Stored dataset items:

+ + + + +

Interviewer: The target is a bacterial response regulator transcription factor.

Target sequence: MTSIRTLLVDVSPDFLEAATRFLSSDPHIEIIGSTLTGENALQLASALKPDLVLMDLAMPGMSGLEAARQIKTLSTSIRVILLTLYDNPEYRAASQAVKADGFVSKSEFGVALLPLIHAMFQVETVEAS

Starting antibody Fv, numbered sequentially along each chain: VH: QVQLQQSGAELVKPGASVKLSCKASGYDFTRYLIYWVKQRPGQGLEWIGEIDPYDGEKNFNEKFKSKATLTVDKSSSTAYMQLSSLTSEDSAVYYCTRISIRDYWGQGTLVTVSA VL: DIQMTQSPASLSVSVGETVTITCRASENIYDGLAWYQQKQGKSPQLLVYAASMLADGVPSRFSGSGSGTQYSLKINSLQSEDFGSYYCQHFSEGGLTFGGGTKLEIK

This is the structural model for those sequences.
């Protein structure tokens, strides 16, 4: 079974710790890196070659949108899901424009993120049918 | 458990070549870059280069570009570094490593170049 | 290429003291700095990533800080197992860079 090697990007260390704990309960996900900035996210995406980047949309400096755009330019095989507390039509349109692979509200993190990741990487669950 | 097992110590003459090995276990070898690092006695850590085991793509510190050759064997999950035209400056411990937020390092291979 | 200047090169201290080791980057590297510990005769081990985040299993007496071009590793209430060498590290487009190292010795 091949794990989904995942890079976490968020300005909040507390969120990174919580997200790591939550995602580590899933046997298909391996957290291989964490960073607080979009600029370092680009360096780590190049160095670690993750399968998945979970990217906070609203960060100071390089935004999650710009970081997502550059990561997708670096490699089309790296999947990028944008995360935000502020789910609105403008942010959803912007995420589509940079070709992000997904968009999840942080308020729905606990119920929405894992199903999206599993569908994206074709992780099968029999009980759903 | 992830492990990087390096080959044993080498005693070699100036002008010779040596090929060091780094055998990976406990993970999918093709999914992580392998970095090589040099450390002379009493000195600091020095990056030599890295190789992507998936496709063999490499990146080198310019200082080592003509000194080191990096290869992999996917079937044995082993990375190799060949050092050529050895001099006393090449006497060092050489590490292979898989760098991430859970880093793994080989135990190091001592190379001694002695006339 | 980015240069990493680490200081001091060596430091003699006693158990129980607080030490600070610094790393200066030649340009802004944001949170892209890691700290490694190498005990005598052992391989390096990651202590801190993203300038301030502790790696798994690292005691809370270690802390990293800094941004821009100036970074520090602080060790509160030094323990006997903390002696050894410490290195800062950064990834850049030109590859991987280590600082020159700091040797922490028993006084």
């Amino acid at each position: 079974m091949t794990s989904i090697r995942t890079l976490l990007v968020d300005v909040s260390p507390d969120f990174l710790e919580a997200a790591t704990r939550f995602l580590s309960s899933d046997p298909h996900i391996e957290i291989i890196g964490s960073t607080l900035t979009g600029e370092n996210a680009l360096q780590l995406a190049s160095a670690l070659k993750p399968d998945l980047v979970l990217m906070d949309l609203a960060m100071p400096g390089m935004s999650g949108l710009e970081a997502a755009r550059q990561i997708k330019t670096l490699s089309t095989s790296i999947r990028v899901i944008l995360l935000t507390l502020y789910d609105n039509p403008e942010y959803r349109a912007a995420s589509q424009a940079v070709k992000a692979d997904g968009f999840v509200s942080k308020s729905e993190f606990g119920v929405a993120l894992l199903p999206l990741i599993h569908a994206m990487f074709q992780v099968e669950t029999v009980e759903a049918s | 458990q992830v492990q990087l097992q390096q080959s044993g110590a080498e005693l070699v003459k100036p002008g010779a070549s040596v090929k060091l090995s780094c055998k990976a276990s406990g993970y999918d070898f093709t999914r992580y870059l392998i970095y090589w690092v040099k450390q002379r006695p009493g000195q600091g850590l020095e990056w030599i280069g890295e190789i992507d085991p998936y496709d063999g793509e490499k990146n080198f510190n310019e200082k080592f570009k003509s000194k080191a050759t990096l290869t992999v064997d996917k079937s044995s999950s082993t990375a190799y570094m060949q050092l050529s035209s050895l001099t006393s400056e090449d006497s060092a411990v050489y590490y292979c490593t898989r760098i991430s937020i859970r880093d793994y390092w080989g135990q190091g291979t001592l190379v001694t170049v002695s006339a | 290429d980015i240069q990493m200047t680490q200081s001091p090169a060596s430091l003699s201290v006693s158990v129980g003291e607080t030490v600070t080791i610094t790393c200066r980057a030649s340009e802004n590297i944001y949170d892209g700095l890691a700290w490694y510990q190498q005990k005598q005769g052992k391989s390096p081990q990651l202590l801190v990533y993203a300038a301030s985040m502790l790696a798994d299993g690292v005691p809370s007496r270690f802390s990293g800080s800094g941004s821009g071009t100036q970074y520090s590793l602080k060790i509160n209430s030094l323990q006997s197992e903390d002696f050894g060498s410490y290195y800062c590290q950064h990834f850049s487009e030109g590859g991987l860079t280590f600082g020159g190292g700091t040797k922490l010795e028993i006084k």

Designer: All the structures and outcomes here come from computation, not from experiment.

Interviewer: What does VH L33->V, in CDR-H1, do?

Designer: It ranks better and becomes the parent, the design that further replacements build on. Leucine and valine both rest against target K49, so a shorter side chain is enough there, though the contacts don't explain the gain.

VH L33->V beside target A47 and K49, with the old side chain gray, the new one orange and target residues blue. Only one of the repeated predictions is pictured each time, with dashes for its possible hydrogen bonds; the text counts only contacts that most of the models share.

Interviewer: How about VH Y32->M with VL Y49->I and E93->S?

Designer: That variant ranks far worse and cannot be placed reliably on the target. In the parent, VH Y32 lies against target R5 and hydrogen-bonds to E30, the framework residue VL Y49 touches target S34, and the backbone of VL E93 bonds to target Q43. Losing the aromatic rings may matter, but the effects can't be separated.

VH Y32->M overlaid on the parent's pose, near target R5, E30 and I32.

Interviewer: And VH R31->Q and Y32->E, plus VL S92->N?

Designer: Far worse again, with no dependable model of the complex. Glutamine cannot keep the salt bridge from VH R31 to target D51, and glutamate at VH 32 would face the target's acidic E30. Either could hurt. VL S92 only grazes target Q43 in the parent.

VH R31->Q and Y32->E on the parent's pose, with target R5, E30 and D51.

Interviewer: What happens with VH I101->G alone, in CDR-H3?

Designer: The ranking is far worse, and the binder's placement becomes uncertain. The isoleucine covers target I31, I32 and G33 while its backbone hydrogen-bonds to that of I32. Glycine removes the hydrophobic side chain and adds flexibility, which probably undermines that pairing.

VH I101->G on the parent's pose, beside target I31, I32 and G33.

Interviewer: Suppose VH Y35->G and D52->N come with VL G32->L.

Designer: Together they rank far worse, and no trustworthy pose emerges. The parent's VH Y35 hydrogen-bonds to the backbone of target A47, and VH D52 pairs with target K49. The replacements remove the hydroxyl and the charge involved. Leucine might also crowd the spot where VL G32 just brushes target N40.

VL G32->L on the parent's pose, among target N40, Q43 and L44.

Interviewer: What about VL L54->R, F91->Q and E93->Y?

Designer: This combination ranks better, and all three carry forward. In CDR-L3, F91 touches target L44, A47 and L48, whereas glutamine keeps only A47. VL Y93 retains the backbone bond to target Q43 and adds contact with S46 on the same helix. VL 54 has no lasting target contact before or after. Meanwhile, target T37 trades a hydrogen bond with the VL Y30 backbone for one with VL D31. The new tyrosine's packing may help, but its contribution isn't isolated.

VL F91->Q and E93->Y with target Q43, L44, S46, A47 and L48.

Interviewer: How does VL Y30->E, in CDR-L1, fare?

+ + + + +

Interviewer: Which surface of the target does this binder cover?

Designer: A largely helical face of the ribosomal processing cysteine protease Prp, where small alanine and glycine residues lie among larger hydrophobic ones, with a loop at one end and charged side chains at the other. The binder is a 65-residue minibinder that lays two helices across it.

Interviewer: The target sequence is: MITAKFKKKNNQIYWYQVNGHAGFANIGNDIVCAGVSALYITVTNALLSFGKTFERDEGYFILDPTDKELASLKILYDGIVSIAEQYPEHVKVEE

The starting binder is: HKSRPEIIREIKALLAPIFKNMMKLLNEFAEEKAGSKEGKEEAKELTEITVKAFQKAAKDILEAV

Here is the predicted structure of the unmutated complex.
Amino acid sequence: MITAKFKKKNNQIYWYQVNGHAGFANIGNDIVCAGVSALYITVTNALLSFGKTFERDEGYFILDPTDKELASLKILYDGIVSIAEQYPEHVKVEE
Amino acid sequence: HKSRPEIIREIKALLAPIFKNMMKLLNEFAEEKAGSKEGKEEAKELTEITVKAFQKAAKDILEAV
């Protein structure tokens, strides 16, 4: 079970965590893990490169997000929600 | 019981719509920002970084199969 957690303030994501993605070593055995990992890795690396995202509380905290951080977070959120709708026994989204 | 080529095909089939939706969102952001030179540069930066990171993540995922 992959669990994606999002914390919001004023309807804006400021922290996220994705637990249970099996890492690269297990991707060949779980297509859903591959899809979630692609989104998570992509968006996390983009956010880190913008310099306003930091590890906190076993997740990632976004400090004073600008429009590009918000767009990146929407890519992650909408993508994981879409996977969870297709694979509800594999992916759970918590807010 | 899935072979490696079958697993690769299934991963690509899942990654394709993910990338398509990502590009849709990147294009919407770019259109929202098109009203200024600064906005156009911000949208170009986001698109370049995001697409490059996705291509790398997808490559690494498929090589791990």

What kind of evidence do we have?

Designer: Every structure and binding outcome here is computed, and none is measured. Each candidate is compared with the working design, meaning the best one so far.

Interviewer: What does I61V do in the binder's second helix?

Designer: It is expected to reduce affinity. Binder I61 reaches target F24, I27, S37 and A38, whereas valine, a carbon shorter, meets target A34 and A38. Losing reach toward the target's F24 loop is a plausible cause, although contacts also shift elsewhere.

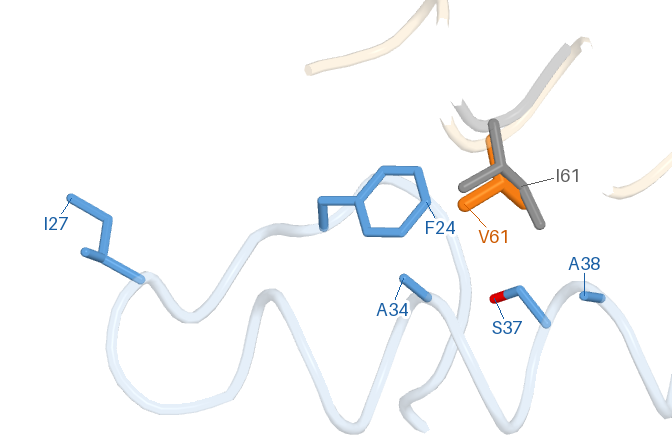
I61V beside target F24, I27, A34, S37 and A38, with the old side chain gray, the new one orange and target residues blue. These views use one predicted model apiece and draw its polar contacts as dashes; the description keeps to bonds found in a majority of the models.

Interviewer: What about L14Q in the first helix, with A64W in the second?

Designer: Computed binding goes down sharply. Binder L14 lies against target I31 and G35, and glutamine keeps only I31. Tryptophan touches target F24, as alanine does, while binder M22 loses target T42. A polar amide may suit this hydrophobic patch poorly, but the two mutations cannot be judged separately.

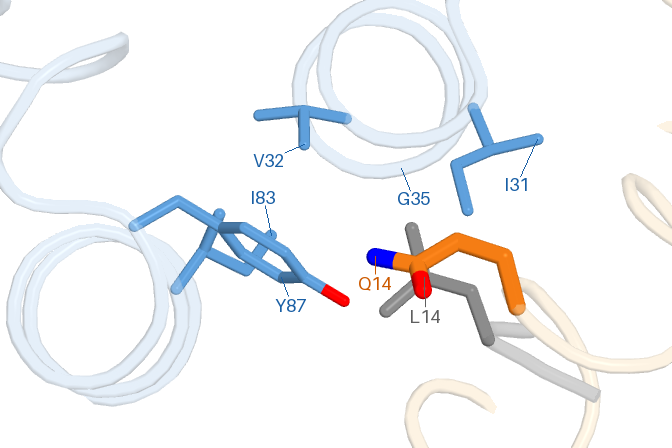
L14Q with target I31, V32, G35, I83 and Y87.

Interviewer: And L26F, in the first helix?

+ + + + +

▸ **WHAT YOU SHOULD DO**: Check each line above for the string "shorter" and copy the ones that have it.

▸ **ANSWER TO THE PROBLEM**:
Designer: It ranks better and becomes the parent, the design that further replacements build on. Leucine and valine both rest against target K49, so a shorter side chain is enough there, though the contacts don't explain the gain.
Designer: It is expected to reduce affinity. Binder I61 reaches target F24, I27, S37 and A38, whereas valine, a carbon shorter, meets target A34 and A38. Losing reach toward the target's F24 loop is a plausible cause, although contacts also shift elsewhere.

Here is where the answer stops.